The power of the message regarding VAT increases and price hikes are making a compelling case for bringing that new car purchase forward to take advantages of the very real savings that will exist before January 10th.
The flip side is that dealers who are traditionally quieter at this time of year are finding themselves in the position of having to deliver twice as many cars as usual which, although very welcome, is putting a strain on resources and of course having a detrimental effect on other parts of the business.
Some sales managers have commented that they would like to delay the registration of new cars until January but cannot do so and the fact that many of the deals being done now could well have been completed next year but for the price rises is causing some concern.

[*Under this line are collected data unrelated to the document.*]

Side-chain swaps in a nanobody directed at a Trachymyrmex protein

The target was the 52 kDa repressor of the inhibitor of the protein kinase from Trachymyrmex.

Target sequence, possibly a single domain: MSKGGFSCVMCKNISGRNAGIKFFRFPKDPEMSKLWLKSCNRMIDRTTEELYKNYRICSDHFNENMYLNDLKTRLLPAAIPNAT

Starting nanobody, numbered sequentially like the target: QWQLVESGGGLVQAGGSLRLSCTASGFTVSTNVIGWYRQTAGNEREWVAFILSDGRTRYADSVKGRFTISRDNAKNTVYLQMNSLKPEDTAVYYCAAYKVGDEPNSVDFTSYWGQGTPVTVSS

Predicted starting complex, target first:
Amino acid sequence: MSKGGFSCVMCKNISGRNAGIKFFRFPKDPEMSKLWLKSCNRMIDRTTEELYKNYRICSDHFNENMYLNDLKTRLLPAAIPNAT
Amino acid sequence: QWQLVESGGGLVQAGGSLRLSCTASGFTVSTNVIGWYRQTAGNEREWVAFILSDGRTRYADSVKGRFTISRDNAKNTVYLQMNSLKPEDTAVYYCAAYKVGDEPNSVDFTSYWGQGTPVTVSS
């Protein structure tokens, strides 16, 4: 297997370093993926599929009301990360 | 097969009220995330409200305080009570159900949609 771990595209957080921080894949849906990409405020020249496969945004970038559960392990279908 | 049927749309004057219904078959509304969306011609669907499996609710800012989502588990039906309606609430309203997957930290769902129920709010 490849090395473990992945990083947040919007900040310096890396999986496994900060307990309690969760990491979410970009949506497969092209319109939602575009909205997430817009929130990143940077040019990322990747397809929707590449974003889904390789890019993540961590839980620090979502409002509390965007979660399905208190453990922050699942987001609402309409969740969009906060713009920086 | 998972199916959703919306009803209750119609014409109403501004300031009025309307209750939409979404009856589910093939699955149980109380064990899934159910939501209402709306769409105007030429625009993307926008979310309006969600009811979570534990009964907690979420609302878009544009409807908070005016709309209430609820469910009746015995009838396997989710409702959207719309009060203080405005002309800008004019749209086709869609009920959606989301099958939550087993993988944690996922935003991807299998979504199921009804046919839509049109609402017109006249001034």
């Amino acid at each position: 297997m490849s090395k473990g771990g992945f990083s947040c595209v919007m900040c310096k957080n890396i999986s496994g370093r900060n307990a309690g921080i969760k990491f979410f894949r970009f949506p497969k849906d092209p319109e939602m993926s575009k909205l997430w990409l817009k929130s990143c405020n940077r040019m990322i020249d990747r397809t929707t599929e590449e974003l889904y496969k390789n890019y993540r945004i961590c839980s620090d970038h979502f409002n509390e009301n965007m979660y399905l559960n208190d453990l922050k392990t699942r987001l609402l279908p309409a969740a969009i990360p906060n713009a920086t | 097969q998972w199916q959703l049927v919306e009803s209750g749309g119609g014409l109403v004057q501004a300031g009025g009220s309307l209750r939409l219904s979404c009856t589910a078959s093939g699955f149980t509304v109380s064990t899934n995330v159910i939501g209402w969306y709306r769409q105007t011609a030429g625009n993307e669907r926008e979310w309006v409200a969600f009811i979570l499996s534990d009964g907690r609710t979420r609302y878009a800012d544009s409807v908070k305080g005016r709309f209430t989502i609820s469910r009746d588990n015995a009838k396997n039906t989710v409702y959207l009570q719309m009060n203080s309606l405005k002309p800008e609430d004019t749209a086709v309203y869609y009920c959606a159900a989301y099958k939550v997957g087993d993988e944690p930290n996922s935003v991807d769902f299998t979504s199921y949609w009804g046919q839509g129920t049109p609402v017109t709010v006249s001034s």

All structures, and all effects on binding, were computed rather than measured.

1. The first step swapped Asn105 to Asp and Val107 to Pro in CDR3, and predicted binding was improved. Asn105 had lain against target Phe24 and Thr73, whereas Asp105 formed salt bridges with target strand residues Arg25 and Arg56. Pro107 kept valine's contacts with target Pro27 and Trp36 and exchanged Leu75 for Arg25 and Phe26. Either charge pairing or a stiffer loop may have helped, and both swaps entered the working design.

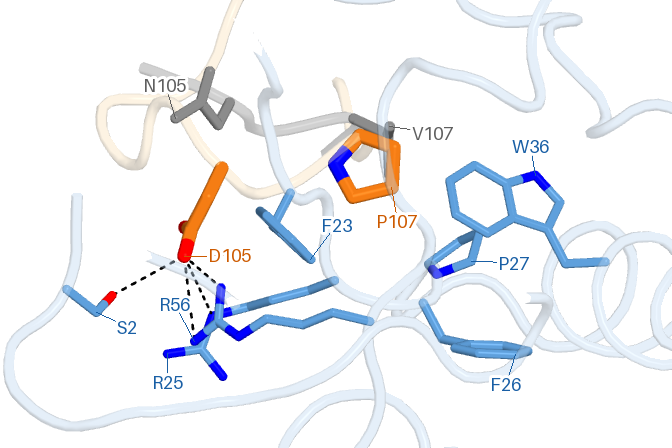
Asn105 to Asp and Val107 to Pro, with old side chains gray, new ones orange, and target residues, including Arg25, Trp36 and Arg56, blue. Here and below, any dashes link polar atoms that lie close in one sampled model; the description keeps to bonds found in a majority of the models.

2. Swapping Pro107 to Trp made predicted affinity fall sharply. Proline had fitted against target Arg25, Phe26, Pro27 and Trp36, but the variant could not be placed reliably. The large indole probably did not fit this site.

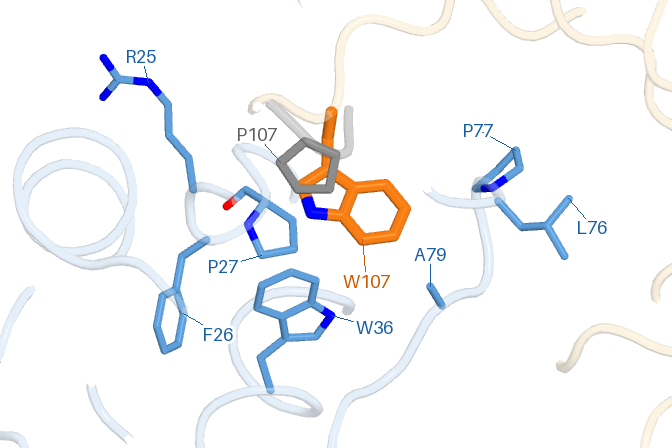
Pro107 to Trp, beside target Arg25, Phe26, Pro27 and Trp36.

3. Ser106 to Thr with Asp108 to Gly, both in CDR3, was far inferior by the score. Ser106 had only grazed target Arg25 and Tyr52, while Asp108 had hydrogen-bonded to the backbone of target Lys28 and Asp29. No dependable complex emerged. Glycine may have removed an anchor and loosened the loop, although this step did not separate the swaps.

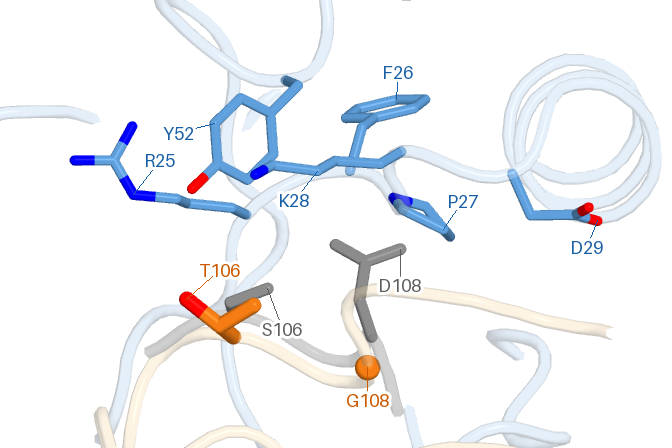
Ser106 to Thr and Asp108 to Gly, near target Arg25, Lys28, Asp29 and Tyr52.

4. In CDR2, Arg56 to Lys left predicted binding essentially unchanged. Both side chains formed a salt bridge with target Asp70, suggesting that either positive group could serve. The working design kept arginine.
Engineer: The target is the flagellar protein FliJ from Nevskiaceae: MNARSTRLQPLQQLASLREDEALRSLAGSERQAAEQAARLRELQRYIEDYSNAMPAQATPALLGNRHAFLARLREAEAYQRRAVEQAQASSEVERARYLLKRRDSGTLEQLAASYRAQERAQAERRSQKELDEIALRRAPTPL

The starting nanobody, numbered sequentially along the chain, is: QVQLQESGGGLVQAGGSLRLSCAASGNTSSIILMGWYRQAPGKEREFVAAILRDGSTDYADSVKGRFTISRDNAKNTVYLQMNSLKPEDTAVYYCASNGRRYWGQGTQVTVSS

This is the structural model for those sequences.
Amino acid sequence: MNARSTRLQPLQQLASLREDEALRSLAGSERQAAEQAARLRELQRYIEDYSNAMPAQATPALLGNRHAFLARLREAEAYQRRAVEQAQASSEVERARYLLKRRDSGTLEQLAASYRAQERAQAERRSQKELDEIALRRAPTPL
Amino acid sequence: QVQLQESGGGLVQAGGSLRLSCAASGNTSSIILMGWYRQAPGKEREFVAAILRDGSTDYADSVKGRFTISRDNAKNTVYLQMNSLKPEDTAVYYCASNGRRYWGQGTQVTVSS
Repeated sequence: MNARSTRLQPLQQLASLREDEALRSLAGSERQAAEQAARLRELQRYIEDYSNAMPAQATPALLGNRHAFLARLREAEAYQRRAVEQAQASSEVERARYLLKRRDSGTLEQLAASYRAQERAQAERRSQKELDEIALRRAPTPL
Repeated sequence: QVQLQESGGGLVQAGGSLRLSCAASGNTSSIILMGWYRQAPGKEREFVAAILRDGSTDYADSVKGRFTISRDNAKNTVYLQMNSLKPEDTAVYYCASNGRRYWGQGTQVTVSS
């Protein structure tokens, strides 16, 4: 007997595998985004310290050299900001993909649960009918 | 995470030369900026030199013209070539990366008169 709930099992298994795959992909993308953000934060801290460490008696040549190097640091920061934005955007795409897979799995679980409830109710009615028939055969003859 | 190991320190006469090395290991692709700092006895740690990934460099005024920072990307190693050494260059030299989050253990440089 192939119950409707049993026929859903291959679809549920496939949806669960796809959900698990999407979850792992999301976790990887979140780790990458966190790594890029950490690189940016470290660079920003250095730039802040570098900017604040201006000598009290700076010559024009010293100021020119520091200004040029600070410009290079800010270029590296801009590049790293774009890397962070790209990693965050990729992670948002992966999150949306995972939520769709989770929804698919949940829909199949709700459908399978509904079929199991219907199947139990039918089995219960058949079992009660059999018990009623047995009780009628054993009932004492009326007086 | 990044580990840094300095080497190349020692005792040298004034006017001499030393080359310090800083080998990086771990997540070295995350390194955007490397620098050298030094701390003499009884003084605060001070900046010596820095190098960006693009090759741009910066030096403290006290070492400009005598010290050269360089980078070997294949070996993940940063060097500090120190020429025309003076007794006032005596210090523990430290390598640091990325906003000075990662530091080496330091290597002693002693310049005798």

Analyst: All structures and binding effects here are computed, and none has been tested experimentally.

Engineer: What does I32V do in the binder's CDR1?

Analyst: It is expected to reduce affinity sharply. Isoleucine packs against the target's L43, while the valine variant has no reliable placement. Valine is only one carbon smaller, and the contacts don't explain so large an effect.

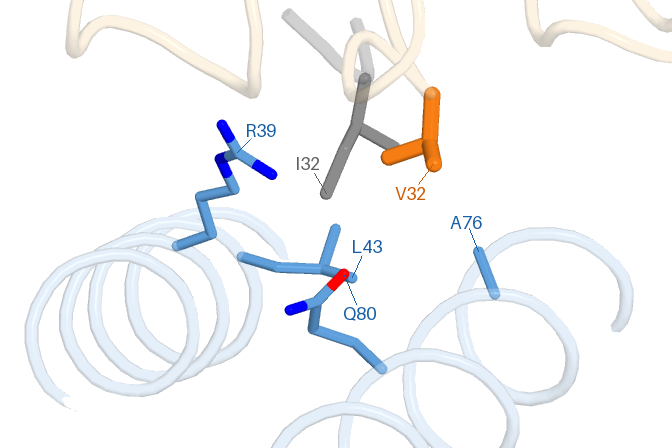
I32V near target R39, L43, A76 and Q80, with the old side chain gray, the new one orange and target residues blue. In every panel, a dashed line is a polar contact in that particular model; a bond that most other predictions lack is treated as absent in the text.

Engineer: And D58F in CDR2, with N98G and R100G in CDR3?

The general feeling we are getting from the trade is that used car sales will take up the slack shortly although there is a feeling that, unlike last year where prices were launched upwards from historical lows and the high demand ended up catching out many dealers, this year prices are still fairly high anyway. What this means is that although most dealers will need to re-stock their forecourts as usual there will be more of an opportunity to hold the margin which will lead to customers being even more vigilant when comparing prices and prospective deals to be had.
When the sales kick off over the coming week and New Year period trade will certainly be brisk and buyers should be able to take advantage of dealer’s bulk purchases which will lead to genuine savings.